▶ **Instructions for the task**:
With pictures excluded, copy word for word the lines in the data below from the line containing "Interviewer: Is E24L, in" through the line containing "Designer: Its predicted".

▶ **Record set**:
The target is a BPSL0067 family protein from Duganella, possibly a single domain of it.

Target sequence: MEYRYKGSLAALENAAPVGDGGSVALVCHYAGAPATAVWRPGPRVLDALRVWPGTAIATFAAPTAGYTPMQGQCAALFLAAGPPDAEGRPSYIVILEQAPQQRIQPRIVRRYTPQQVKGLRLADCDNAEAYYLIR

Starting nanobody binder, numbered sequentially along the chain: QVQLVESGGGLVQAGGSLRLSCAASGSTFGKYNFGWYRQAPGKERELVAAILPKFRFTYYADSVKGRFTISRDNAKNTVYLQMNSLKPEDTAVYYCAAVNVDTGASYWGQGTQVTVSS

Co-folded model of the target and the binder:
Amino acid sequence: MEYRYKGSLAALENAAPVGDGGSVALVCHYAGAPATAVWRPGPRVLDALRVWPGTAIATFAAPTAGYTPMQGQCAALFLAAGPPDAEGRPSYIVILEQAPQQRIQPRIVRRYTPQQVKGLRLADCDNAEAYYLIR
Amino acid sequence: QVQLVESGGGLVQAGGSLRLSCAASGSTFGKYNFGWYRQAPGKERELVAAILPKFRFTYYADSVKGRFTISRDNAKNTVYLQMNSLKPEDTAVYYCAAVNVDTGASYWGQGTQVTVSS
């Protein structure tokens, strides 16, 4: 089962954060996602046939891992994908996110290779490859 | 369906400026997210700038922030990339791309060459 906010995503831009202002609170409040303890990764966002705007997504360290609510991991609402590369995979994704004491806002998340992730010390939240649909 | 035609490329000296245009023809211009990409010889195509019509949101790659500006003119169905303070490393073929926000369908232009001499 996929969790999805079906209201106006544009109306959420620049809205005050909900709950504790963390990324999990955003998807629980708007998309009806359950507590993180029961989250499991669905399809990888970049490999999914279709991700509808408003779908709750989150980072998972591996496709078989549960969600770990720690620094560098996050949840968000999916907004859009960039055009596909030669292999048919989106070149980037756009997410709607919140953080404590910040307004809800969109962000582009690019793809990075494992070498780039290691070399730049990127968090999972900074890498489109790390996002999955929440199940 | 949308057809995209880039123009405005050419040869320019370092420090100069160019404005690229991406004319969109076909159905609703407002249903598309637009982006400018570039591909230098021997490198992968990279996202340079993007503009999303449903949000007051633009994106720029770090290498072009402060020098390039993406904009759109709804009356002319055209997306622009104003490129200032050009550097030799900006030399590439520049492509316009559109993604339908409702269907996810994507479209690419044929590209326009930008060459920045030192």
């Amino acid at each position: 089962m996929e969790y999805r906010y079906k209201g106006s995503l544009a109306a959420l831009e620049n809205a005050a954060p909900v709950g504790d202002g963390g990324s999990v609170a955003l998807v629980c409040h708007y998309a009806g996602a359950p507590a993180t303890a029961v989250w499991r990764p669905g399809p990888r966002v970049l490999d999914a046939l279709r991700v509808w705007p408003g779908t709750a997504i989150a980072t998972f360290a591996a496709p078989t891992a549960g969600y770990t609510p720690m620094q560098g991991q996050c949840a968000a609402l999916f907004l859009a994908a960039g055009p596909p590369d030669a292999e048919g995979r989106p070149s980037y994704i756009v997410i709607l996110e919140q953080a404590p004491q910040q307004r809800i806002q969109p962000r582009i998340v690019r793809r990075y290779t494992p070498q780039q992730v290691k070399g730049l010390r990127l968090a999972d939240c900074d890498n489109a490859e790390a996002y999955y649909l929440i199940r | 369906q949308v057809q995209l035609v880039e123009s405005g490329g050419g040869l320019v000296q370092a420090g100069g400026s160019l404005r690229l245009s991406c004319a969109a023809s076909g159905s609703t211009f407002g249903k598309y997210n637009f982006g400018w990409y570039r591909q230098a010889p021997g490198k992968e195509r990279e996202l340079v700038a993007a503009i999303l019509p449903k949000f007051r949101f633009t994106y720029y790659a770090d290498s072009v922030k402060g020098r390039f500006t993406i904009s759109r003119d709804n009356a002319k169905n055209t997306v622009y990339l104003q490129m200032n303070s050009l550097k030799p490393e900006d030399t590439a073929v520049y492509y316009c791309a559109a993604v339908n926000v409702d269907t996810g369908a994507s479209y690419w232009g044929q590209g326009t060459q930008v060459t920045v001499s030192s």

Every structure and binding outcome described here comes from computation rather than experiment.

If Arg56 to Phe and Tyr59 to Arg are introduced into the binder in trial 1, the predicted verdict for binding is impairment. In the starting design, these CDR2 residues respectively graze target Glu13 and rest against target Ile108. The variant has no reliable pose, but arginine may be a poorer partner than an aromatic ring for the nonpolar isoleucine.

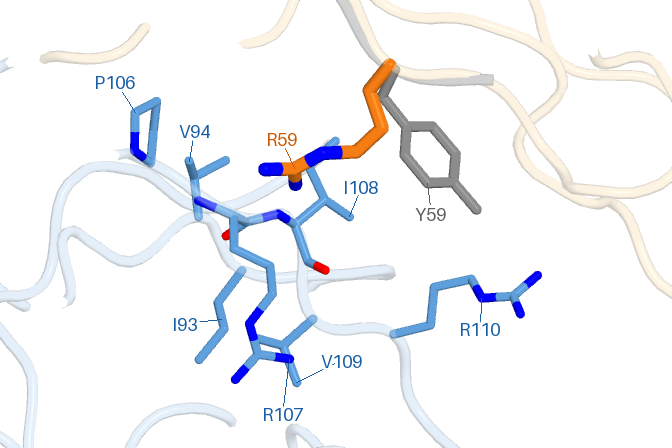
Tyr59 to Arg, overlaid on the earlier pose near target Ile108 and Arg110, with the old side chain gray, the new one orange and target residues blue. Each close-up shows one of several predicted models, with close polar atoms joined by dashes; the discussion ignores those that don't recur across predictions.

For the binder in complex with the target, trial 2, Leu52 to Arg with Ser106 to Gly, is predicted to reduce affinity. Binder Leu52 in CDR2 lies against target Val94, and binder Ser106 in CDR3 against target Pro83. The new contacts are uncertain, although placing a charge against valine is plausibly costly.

--

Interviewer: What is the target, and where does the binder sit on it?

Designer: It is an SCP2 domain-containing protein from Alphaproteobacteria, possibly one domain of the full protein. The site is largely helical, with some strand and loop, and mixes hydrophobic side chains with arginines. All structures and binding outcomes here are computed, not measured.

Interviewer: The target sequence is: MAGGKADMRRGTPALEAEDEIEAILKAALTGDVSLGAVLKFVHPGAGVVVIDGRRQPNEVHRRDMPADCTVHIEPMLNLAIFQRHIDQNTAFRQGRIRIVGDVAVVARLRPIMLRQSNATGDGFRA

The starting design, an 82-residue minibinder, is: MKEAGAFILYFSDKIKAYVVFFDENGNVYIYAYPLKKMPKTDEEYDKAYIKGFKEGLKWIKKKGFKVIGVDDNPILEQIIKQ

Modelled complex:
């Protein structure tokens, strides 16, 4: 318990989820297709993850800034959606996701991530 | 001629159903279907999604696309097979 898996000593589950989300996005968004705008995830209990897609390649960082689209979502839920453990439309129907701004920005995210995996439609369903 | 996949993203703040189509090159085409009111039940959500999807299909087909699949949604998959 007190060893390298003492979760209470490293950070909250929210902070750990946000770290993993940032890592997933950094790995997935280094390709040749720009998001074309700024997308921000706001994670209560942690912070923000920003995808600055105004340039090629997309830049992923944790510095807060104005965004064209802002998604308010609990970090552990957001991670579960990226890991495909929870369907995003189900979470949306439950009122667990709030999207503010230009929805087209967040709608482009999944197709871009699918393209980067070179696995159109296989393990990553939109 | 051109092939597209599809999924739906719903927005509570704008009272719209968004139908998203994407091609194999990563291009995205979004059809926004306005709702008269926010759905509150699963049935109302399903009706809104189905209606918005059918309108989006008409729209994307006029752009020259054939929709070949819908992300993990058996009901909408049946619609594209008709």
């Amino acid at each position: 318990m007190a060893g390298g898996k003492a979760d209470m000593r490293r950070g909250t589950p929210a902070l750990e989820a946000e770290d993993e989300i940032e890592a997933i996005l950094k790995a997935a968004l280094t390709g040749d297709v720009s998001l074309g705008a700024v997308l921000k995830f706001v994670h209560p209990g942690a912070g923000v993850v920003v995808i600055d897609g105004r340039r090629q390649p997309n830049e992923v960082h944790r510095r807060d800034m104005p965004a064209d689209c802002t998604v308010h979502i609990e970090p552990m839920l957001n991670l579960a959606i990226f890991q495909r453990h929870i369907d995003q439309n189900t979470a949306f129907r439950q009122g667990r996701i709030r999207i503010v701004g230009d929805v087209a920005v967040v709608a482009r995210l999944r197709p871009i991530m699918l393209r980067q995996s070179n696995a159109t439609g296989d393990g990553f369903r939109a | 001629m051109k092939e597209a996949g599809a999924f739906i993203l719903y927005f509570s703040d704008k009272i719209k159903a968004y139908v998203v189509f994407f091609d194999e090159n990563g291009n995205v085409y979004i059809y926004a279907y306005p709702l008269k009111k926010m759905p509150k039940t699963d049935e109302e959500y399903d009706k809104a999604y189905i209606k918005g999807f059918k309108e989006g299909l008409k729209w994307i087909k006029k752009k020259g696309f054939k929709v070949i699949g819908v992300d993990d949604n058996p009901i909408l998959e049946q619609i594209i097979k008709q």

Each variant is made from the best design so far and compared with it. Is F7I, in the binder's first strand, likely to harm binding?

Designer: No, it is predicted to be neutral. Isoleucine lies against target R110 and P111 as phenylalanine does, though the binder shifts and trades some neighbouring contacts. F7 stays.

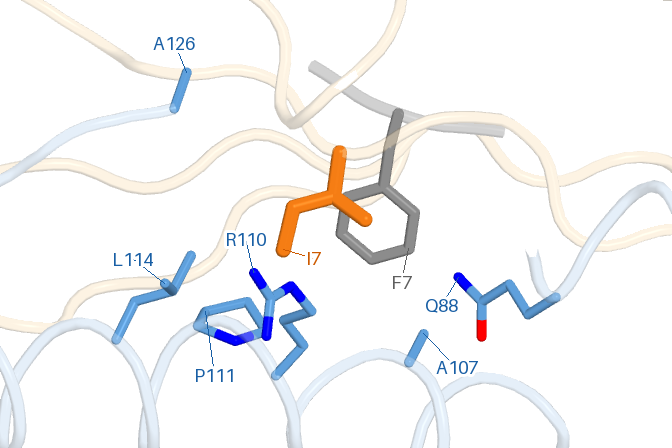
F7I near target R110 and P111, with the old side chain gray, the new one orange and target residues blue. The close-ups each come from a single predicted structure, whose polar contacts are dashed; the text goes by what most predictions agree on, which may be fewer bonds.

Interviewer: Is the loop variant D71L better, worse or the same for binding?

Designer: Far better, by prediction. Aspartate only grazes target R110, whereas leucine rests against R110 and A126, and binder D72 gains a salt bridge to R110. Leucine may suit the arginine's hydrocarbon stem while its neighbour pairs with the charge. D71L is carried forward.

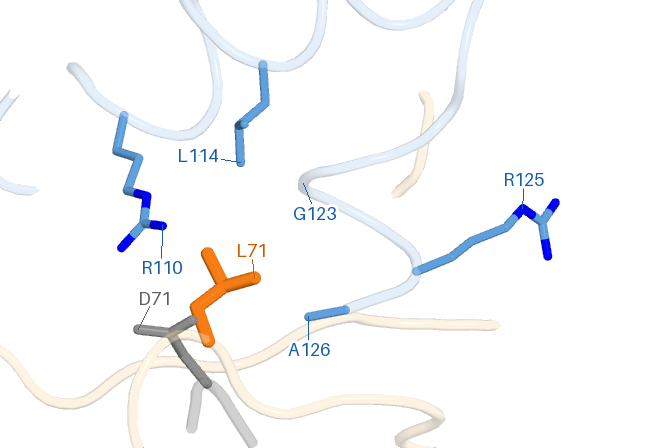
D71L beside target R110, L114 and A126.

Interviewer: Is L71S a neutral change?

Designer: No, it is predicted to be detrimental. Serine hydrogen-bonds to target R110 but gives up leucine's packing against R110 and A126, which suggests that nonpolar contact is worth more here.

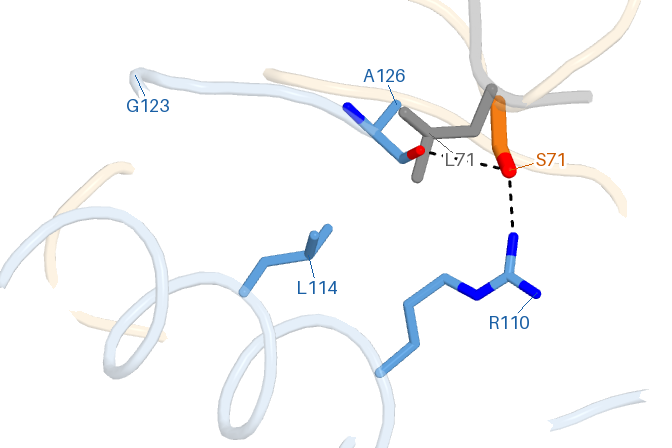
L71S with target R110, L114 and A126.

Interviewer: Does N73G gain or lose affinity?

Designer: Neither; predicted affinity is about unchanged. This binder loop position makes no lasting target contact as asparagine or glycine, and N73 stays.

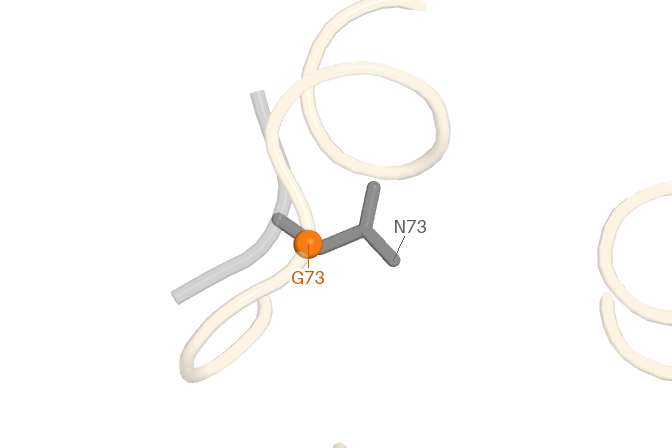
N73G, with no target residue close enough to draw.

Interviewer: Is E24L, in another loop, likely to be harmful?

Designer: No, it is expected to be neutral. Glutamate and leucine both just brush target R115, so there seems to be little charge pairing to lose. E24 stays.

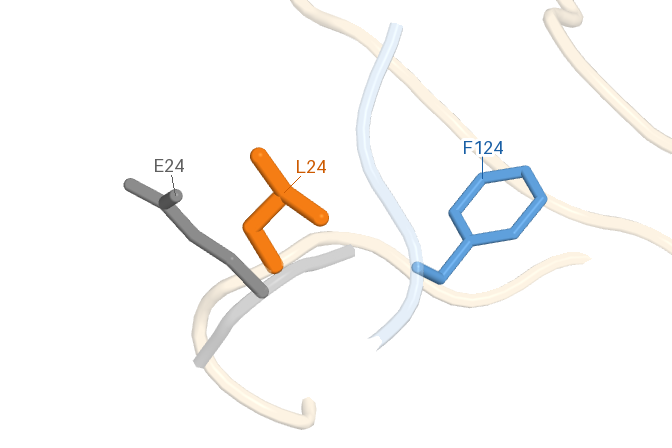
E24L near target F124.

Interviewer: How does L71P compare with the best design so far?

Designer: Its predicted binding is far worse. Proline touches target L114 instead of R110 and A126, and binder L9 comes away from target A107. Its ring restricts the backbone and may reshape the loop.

---

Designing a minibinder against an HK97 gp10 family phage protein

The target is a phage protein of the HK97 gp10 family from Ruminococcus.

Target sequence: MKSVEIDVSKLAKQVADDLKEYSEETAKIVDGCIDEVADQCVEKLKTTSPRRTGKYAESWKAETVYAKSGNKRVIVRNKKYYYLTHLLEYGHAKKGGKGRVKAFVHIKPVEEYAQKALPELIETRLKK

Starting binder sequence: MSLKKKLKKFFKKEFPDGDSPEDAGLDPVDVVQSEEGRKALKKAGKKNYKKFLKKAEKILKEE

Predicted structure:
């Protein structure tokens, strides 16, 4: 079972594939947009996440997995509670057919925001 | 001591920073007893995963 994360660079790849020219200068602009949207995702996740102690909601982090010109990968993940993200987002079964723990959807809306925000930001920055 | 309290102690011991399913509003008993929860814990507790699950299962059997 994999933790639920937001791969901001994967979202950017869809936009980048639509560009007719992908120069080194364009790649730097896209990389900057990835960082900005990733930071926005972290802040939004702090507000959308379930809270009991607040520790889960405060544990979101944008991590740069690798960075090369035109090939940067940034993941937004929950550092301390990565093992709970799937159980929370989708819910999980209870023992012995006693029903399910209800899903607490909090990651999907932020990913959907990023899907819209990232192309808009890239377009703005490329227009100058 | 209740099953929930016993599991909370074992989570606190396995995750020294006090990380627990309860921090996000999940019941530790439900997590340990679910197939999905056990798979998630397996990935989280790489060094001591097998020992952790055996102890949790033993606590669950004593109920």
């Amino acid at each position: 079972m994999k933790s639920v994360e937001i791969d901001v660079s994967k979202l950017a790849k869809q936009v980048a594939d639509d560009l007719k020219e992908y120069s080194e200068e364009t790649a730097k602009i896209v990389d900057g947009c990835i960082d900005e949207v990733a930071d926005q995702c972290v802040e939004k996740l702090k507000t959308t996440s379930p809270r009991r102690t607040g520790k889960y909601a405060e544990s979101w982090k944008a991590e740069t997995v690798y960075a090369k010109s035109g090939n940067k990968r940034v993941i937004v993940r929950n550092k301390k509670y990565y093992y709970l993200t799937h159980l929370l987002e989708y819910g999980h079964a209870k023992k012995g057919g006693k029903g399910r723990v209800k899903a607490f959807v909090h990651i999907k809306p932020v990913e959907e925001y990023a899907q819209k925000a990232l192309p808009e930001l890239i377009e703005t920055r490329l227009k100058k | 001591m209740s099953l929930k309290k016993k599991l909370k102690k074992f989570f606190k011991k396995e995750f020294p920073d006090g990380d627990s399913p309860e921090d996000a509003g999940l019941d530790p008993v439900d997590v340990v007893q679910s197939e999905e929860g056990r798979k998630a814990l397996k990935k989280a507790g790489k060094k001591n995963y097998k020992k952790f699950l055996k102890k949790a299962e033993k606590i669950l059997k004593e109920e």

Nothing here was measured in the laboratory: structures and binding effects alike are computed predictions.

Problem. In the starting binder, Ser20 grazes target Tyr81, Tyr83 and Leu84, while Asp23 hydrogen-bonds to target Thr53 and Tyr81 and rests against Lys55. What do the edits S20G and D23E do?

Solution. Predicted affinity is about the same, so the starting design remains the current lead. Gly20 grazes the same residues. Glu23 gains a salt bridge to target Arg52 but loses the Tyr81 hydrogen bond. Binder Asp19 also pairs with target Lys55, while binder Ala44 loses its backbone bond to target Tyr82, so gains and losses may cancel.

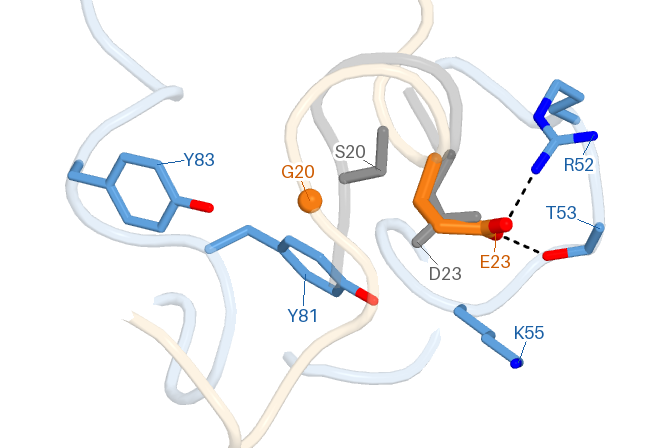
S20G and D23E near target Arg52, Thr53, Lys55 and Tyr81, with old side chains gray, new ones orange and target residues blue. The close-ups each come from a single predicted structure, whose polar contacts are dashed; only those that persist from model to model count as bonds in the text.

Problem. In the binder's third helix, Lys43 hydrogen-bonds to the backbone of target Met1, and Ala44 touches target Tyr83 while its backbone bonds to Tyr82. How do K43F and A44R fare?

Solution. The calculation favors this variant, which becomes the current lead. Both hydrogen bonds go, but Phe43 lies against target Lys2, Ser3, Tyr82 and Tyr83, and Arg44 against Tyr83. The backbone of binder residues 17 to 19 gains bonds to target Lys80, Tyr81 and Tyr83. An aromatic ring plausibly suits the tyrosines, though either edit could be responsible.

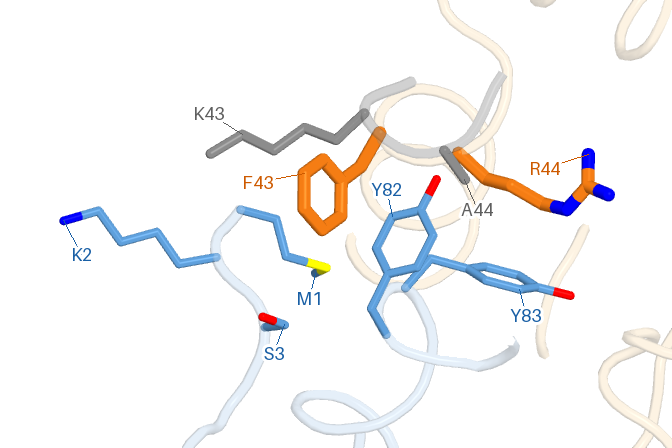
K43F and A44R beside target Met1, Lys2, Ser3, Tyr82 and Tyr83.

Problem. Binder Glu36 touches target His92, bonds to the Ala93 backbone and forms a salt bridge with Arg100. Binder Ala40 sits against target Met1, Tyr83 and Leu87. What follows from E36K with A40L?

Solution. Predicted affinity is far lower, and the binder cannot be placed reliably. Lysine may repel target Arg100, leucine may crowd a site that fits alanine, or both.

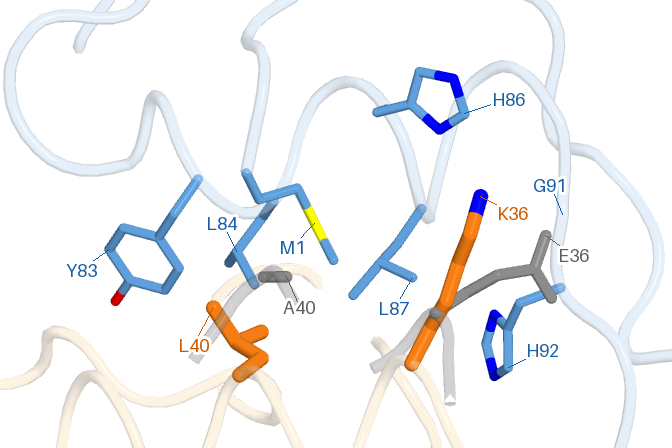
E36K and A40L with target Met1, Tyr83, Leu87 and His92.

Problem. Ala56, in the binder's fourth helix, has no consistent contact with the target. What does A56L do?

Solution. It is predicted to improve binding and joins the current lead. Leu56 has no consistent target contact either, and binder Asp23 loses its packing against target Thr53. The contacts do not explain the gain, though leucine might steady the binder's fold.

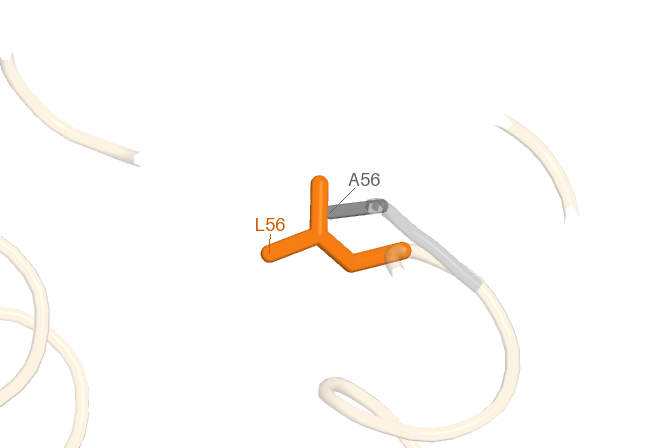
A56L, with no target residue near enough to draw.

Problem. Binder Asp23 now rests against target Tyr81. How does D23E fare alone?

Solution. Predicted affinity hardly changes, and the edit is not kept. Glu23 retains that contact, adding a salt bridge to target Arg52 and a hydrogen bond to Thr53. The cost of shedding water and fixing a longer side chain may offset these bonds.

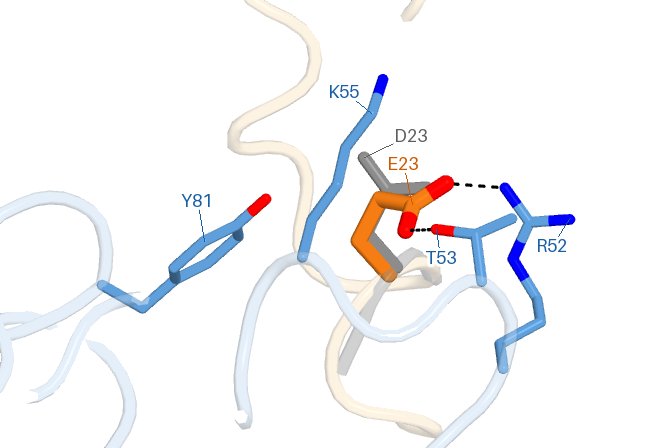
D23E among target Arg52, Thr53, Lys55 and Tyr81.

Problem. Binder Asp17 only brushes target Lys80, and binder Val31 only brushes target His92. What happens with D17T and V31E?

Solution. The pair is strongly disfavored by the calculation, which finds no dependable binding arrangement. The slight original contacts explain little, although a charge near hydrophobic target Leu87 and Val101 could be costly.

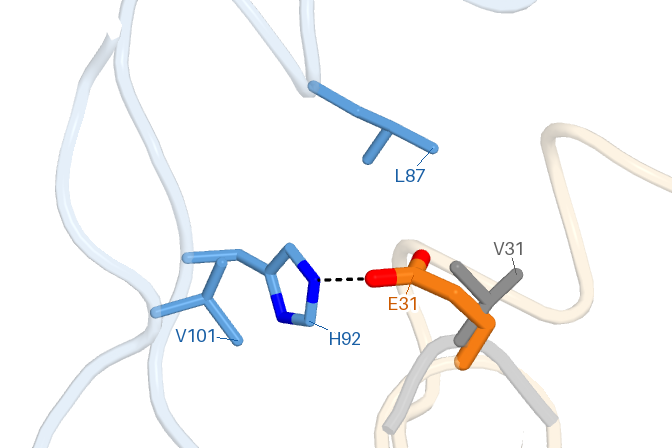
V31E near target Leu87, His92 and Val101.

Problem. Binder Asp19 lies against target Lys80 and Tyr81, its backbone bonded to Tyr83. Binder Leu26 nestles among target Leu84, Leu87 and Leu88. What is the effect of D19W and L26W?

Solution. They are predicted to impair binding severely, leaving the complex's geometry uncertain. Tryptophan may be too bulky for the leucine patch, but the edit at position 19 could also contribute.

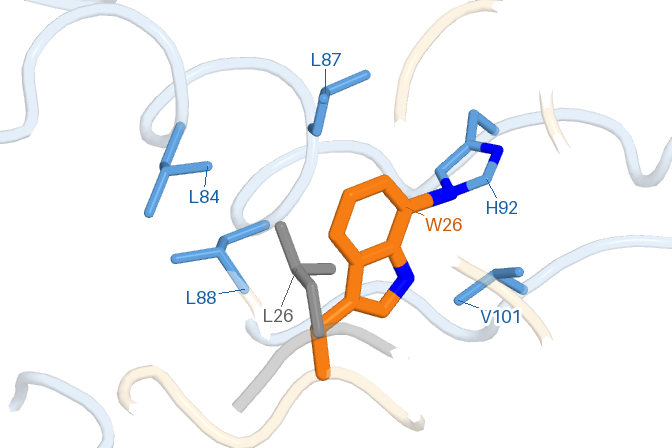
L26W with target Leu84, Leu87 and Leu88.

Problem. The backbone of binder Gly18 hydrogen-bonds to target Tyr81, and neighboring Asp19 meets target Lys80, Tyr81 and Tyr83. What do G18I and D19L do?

▶ **Written response**:
Interviewer: Is E24L, in another loop, likely to be harmful?

Designer: No, it is expected to be neutral. Glutamate and leucine both just brush target R115, so there seems to be little charge pairing to lose. E24 stays.

E24L near target F124.

Interviewer: How does L71P compare with the best design so far?

Designer: Its predicted binding is far worse. Proline touches target L114 instead of R110 and A126, and binder L9 comes away from target A107. Its ring restricts the backbone and may reshape the loop.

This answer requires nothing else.